WORK TASK → Filter the listing so that only lines with the word "Scientist" remain.

RECORDS FOR THE EXERCISE →
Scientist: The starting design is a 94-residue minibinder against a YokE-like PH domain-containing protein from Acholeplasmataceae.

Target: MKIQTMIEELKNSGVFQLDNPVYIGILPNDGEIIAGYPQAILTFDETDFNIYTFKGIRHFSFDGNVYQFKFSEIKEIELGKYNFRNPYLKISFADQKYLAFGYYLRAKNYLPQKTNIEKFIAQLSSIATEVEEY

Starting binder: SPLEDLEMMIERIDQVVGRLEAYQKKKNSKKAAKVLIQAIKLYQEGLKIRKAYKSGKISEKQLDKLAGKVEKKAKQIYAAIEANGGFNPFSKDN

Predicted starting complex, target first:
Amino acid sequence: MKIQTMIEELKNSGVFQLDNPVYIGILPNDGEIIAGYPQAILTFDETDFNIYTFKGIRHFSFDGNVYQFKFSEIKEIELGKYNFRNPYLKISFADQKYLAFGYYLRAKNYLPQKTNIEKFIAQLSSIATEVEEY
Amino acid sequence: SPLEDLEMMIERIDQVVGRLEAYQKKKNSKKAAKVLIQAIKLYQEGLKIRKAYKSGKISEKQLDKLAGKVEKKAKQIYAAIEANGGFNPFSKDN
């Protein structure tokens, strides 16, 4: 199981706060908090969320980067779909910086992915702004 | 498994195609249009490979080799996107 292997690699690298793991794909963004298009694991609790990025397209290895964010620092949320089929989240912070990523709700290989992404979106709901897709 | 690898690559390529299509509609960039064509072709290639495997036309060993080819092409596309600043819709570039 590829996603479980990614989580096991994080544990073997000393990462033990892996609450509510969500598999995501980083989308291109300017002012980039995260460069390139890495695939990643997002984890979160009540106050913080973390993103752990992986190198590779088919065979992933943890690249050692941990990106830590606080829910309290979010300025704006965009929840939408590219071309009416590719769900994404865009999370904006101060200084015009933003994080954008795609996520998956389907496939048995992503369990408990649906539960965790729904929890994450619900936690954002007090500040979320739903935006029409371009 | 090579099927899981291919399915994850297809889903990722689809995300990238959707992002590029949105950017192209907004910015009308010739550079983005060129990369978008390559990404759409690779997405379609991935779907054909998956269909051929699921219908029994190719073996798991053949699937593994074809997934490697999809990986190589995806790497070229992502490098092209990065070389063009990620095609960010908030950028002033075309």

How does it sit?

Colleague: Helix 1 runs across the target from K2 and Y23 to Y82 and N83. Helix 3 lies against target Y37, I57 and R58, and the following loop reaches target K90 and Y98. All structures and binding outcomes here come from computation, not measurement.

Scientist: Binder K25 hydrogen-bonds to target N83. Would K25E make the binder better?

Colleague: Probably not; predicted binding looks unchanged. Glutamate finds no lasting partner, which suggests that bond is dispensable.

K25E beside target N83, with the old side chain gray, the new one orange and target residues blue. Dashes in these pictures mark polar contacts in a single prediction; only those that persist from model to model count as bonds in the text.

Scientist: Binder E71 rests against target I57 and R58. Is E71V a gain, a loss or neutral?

ANSWER TO THIS EXERCISE →
Scientist: The starting design is a 94-residue minibinder against a YokE-like PH domain-containing protein from Acholeplasmataceae.
Scientist: Binder K25 hydrogen-bonds to target N83. Would K25E make the binder better?
Scientist: Binder E71 rests against target I57 and R58. Is E71V a gain, a loss or neutral?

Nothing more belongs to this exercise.